Eight years later, I feel like I have to "mentally prepare" to decide to have a baby.  I know every doctor on the planet will tell me that having an epidural is not the result of my back pain/spasms after I give birth, but when my back really starts to ache or when I'm doing a really big yoga stretch, I can feel the exact point that the epidural was inserted.  So, shortly after Paige was born, I came to the conclusion that if I was to do it again, I would do it without the epidural.  I think I'm finally to the point where I can do it.  I dilated to 9 and three quarters with Austin (not knowingly) and to about eight with Macy, so I know a large majority of what I'm going up against.  I talked to my friend Sarah, who is a labor and delivery nurse.  She told me that she would be my doula, and she firmly believes in me.  I'm not so "firm" in my belief, but I think I can do it if I have to.  Then, I think of all the shots, miscarriage, the back pain, telling my dad, potty training, tantrums, increase noise level, teenage years, etc. and lets just say that I'm talking myself into pregnancy again.  It takes a big, multi-month pep talk to get me ready.  Once I'm ready, I have to begin the big, multi-month task of talking Greg into it.  Some days I miss the innocence/ignorance of that 24-year-old, giddy, young wife.
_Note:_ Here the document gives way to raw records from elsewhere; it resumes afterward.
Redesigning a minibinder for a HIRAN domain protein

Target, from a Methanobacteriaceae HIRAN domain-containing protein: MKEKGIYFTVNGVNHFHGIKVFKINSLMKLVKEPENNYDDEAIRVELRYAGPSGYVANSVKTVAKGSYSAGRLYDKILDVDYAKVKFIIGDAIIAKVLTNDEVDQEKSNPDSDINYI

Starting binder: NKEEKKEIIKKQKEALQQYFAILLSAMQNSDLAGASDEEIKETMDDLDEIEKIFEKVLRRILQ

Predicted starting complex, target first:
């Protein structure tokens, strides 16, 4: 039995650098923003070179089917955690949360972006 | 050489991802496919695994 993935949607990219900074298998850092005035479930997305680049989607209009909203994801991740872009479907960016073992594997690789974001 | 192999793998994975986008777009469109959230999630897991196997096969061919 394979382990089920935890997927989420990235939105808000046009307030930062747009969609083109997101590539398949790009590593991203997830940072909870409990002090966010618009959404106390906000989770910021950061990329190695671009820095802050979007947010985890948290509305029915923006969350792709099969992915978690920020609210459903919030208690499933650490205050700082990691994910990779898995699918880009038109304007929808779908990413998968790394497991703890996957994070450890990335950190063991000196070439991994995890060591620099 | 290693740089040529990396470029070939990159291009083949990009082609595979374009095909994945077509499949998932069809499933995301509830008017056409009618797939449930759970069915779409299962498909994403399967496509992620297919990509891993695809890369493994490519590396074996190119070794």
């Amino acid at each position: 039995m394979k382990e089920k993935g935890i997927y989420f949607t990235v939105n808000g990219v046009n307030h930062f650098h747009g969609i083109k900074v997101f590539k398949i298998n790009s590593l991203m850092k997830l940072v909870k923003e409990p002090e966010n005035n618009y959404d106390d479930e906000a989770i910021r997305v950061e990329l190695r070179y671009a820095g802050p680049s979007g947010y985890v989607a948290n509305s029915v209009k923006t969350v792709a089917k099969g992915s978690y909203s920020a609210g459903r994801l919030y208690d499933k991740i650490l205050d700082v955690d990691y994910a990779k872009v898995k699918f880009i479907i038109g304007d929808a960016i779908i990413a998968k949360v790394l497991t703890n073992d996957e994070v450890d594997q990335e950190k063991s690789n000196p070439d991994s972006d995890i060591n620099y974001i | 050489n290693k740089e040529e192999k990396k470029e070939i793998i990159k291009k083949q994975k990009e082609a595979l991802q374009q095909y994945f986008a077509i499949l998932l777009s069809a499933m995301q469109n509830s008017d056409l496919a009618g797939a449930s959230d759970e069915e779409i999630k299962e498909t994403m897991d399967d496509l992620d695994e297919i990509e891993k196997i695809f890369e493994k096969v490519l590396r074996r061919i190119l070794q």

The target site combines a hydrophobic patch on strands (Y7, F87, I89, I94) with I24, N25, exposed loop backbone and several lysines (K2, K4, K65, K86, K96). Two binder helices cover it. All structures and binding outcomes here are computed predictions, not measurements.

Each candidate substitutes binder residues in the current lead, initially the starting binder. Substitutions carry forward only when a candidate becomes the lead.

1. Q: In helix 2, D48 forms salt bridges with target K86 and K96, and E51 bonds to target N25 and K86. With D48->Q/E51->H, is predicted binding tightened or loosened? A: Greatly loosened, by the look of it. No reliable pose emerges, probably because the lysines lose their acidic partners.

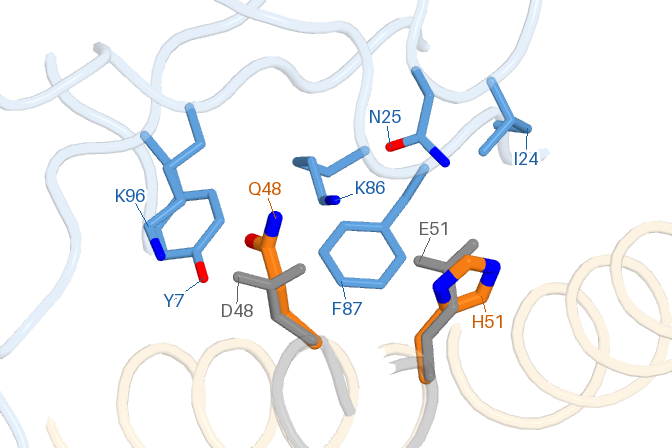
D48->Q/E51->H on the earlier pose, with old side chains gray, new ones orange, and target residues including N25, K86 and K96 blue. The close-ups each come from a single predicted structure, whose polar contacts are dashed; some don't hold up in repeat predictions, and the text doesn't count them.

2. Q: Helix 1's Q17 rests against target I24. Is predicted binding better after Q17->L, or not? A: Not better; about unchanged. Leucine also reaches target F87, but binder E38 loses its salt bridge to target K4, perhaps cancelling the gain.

I've been reading the Bible, and I think of Eve a lot.  Here I am, gearing up for the possibility of four children and she had the task of populating the Earth.  She is, after all, "the mother of all living."  It blows my mind.  Reading the Bible is very difficult for me, and I don't understand a lot of what I read.  I should mention that I firmly believe that Eve knew what she was doing when she ate of the forbidden fruit.  I believe that she knew it was time for them to move on, to suffer joy and sorrow, and to bear children.  Even though we don't know how many children Eve had, I wonder what her births were like, being the first woman to experience it.  

My grandmother told my mother that giving birth was like "having a large bowel movement."  Her labors were incredibly short, not that painful, and she walked out of the hospital in her size 2 pants after every one of her five children.  After 30+ hours of labor with me, my own mother doesn't remember the last few hours and was apparently cursing the nurses and screaming so loudly that they were telling her to quiet down.  I love my mom so much, and I love that she can laugh about this all these years later.  But, she was mad - downright angry - at her own mother for insinuating that having a baby was at the same pain level as big poop.  After all, have any of you ever had an 8-pound bowel movement?  (You don't have to answer that if you don't want to.)  
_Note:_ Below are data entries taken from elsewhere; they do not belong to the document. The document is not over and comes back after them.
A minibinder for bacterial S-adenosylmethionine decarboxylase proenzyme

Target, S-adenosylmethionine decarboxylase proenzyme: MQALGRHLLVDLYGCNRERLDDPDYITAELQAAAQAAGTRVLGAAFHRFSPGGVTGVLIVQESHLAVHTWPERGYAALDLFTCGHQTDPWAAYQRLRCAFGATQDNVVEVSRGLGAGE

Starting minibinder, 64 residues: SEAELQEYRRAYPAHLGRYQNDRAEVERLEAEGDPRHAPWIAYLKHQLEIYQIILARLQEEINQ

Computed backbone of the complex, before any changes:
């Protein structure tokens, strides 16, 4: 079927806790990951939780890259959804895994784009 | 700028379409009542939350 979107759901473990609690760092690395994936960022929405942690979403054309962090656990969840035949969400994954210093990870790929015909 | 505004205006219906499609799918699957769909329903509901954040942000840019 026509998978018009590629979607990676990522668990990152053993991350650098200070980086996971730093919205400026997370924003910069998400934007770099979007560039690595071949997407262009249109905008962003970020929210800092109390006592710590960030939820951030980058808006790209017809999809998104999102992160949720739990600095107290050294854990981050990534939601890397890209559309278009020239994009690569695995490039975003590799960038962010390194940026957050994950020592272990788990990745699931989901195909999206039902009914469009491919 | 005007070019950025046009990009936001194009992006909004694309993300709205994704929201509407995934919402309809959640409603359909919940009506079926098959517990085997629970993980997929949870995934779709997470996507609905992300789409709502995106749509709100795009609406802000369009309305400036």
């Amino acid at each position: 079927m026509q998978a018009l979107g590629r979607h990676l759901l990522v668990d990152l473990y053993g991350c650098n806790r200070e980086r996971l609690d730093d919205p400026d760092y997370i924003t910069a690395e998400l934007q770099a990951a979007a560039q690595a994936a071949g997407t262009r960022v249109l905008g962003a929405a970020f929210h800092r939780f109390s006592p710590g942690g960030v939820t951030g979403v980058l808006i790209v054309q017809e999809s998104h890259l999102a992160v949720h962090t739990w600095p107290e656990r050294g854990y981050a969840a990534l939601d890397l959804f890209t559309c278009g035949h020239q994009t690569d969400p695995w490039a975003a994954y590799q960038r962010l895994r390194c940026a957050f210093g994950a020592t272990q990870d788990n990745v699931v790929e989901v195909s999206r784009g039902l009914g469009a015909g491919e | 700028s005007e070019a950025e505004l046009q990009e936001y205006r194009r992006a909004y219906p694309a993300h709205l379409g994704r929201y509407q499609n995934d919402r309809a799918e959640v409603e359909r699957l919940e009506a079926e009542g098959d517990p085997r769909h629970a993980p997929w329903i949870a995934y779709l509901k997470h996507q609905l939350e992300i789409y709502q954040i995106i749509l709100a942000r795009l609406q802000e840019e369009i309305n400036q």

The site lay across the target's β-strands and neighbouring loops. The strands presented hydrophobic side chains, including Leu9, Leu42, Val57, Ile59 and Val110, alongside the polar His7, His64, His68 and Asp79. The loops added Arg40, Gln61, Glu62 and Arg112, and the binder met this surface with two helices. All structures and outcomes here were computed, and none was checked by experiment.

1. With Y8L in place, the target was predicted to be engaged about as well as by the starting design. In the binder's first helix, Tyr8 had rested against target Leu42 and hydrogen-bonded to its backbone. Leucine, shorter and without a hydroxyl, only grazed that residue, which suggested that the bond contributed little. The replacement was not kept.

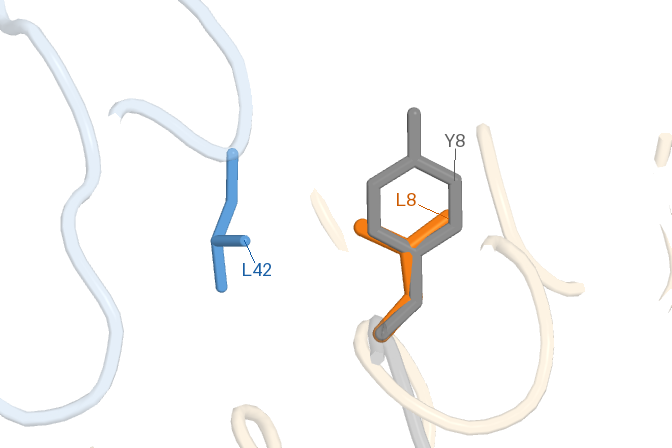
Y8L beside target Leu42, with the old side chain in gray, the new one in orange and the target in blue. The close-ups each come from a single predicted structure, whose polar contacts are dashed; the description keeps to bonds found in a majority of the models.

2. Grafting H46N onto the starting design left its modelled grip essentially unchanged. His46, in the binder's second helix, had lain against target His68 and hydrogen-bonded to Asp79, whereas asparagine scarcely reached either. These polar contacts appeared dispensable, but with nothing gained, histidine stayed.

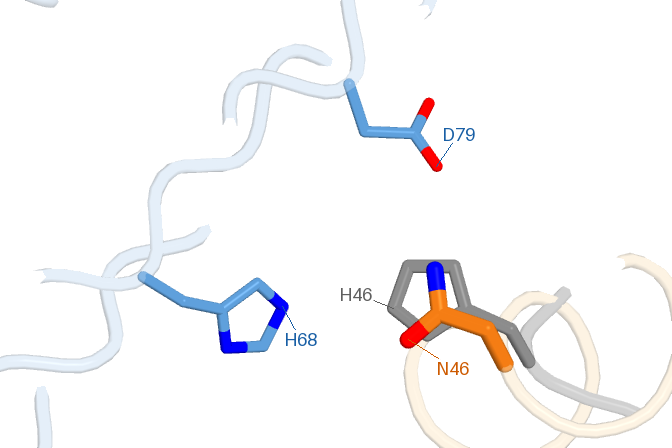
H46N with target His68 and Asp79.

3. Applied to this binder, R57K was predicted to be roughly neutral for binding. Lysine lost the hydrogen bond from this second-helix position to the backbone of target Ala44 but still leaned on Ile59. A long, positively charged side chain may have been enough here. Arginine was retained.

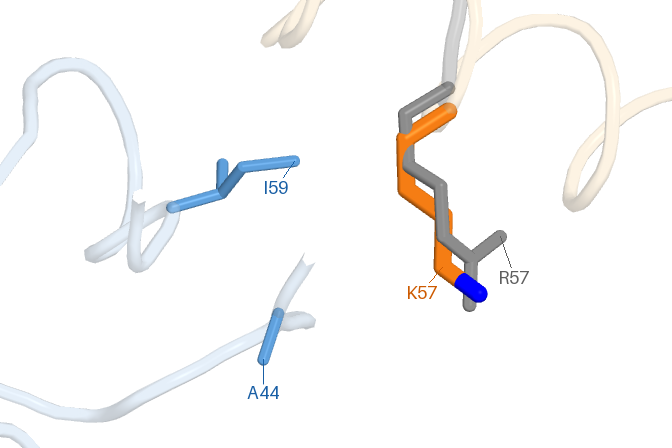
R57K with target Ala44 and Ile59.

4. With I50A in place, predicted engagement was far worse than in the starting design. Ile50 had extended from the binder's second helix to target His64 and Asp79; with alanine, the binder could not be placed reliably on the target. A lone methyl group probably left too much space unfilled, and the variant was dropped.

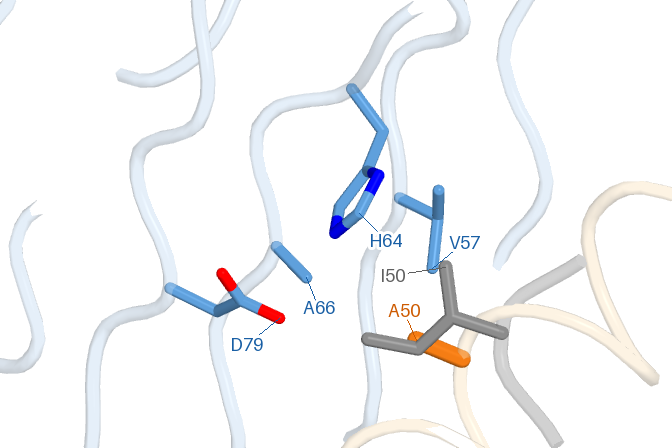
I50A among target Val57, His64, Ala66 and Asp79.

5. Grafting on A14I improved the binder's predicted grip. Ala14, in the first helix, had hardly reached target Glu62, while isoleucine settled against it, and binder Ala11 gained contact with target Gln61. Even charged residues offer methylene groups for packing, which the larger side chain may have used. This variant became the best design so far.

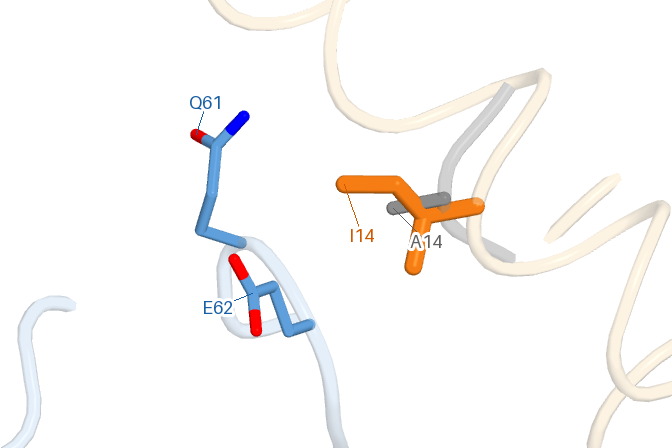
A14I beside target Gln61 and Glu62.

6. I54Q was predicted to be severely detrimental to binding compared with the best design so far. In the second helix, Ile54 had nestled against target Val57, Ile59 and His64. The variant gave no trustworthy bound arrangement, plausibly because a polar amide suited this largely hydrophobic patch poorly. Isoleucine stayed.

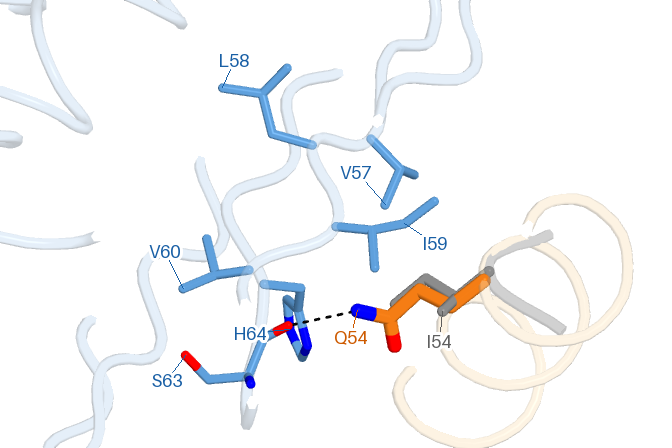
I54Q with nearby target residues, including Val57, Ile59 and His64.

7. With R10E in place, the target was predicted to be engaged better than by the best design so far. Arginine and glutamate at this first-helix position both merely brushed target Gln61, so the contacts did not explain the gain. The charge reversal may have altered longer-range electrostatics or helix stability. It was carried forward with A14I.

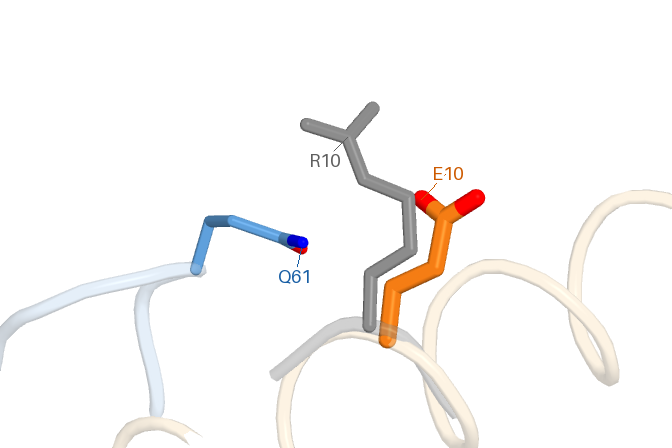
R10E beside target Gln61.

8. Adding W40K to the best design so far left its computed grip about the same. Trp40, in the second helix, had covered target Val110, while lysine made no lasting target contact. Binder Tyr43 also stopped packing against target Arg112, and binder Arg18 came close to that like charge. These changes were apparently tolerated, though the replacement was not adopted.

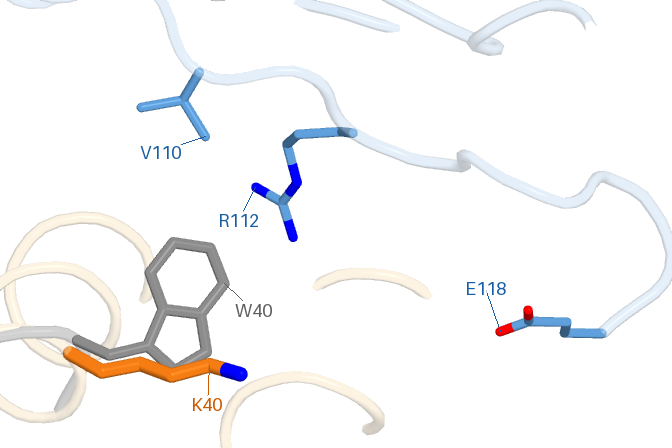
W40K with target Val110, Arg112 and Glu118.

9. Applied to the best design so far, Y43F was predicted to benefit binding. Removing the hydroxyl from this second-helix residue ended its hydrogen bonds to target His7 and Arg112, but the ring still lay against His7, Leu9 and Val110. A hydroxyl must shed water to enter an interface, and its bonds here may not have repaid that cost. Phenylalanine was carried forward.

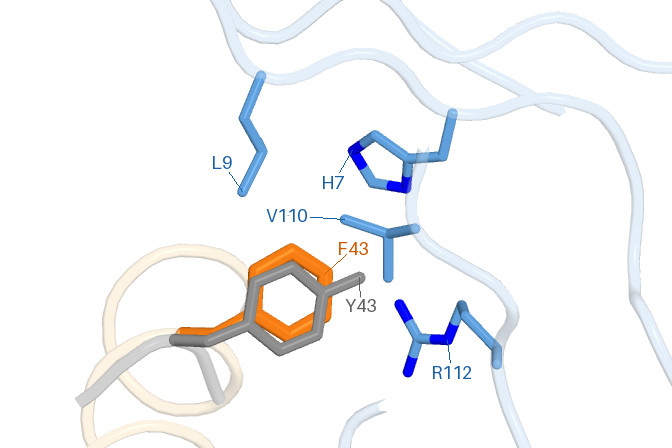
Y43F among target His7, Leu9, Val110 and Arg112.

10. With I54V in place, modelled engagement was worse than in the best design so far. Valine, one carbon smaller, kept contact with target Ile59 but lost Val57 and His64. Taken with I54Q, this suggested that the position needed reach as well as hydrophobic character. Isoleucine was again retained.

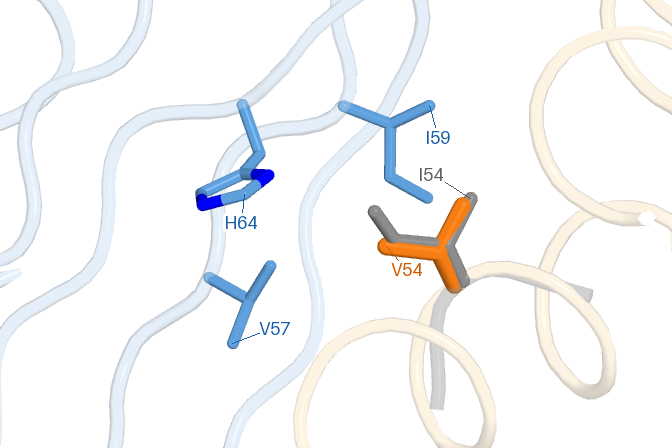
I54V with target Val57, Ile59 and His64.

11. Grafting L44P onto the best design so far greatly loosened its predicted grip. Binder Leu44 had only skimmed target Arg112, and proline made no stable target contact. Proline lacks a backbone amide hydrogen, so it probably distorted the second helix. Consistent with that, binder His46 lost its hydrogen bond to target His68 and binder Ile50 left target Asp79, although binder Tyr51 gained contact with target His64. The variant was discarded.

Even though I was once told by a gynecologist that I have "excellent birthing hips" (I'm pretty sure he meant it as a compliment, but it was hard to take it as one), I know that some women have an easier time than me when it comes to birthing children, and some people have it so much worse.  I like to think, in the Gospel According to Emily, that the Lord had compassion on Eve.  I hope and pray that Eve's births were similar to my own grandmothers.  I hope and pray that angels surrounded her and helped her as she ventured into this unknown abyss of childbearing.  I guess, when I really think about Eve in the "dark and dreary world," having a baby without the luxuries of a hospital, doctor, modern medicine, stitches, indoor plumbing, AGPAR tests, and other women surrounding her, it's easier for me to "suck it up" and finish my own pep talk.  Now...I just have to convince my husband!  I wonder what Eve said to Adam?

I'd love to hear about your birthing experiences!

Oh, and I made the HUGE mistake of actually trying on my wedding dress last week.  Over dinner, Greg started telling the story of how we met and all about our wedding day.  The kids were quite fascinated and loved hearing all about it.  I decided to get my wedding dress out and model it.  What was I thinking?!?  I really, really thought I could fit into it.  I know I weigh less now than when I got married, but apparently I've added some overall mass.  I could only get the zipper half way up (apparently the majority of the mass has accumulated in the mid-section: Talk about love handles).  DANG!  I told Greg that I've traded in my waist for my children.  He laughed and said it was a good trade.